Not every step of Padron's journey was joyful. From genes and phenotypes to organic chemistry, he stressed about his grades to the point of almost giving up on his dream. "There were entire semesters I cried," he says.
Struggling, Padron turned to Biology Professor Jonathan King, Ph.D. (now head of Trinity's pre-med track). "I told him, 'There's geniuses here, and they're doing way better than me,'" Padron recalls. "But Dr. King told me, 'Hey, you have a story. Everybody's different. If this is something you really want to do, you pursue it to the fullest because failure only comes from you giving up.' And so his words really carried deeply with me, and that was what really pushed me to keep pursuing medicine."
Padron went on to attend Universidad Autónoma de Guadalajara, a private medical school in Mexico. After two years there, plus a clinical rotation in Las Vegas, where he rotated through pediatrics, surgery, internal medicine, family, OB-GYN, psychology, and emergency, he's now preparing for residency.
Padron is carrying one word with him: gratitude.
Gratitude for his first doctor. For the lessons he learned from struggling. For the chance to keep learning-and to one day offer the same care to others. Thanks to the liberal arts, Padron says he'll be able to create the same type of connection that inspired him as a young kid in Pharr.
"What Trinity gave me through the liberal arts was the ability to talk to anyone."
In family medicine, he says, "that's everything."
Liberal Arts for the 21st Century
Students like Padron, Ferretti, and Kusnadi are part of a larger success story for Trinity and the liberal arts. The numbers speak for themselves:
More than 20% of our graduates are emerging with two or more majors. In the Class of 2025, 68% of students participated in at least one research or internship opportunity. These experiences are creating well-rounded people employers are eager to hire.
That's why Trinity's positive outcomes rate has remained stellar for five straight years. From the Class of 2021 through the Class of 2025, outcomes have consistently hovered around 97% to 98%.

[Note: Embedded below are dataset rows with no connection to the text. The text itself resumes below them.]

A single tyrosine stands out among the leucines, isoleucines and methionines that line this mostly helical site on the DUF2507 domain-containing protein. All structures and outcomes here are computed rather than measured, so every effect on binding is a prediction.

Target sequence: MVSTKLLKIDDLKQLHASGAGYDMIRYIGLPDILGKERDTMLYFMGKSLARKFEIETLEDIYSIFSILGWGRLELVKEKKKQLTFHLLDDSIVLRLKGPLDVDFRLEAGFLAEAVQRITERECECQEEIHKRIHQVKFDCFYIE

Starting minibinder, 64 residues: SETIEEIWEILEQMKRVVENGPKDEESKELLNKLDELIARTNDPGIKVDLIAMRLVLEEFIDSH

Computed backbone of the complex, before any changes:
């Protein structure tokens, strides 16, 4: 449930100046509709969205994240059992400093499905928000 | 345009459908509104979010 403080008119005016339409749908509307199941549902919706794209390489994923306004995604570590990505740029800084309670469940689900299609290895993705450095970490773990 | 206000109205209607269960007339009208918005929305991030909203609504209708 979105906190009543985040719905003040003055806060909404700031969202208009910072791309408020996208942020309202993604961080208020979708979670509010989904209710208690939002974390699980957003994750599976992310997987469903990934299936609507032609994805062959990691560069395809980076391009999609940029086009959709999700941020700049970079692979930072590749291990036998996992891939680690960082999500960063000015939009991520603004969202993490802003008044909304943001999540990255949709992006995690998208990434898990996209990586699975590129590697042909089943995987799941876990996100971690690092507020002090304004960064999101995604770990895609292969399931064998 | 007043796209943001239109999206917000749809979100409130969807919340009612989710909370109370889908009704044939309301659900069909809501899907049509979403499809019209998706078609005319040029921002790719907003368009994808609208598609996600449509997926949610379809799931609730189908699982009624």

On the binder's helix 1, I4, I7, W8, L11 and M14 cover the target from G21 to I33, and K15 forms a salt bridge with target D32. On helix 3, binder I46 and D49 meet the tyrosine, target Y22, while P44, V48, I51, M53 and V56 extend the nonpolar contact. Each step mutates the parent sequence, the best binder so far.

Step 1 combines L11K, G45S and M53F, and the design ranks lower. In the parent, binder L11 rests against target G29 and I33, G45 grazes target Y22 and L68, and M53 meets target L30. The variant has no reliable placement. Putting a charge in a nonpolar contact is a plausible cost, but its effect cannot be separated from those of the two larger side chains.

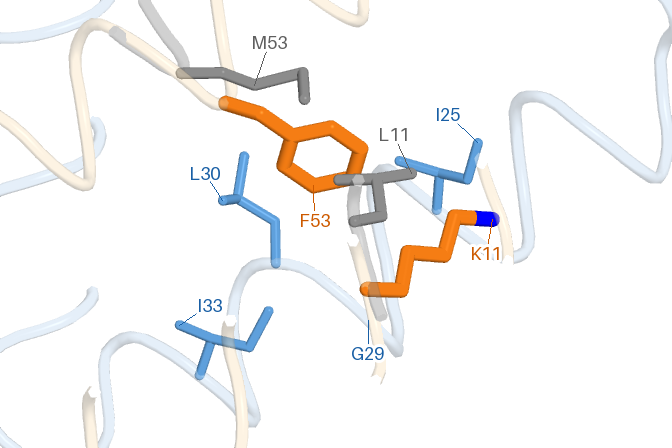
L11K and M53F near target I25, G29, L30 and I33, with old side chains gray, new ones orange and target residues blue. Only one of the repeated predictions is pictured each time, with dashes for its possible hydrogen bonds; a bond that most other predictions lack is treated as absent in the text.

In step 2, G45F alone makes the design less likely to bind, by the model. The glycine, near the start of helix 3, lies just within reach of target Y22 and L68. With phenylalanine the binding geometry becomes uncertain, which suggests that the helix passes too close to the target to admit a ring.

And Tigers are using their liberal arts skills to make a difference in their fields. TIME magazine recognized Trinity in 2025 as one of the best colleges for producing future leaders by cultivating critical thinkers.
"Trinity students are leaving campus as resourceful, experienced leaders, truly ready to change the world, not just to react to it," says Megan Mustain, Ph.D., provost and vice president for Academic Affairs. "And that's because Trinity-and the liberal arts-lets you expand your world."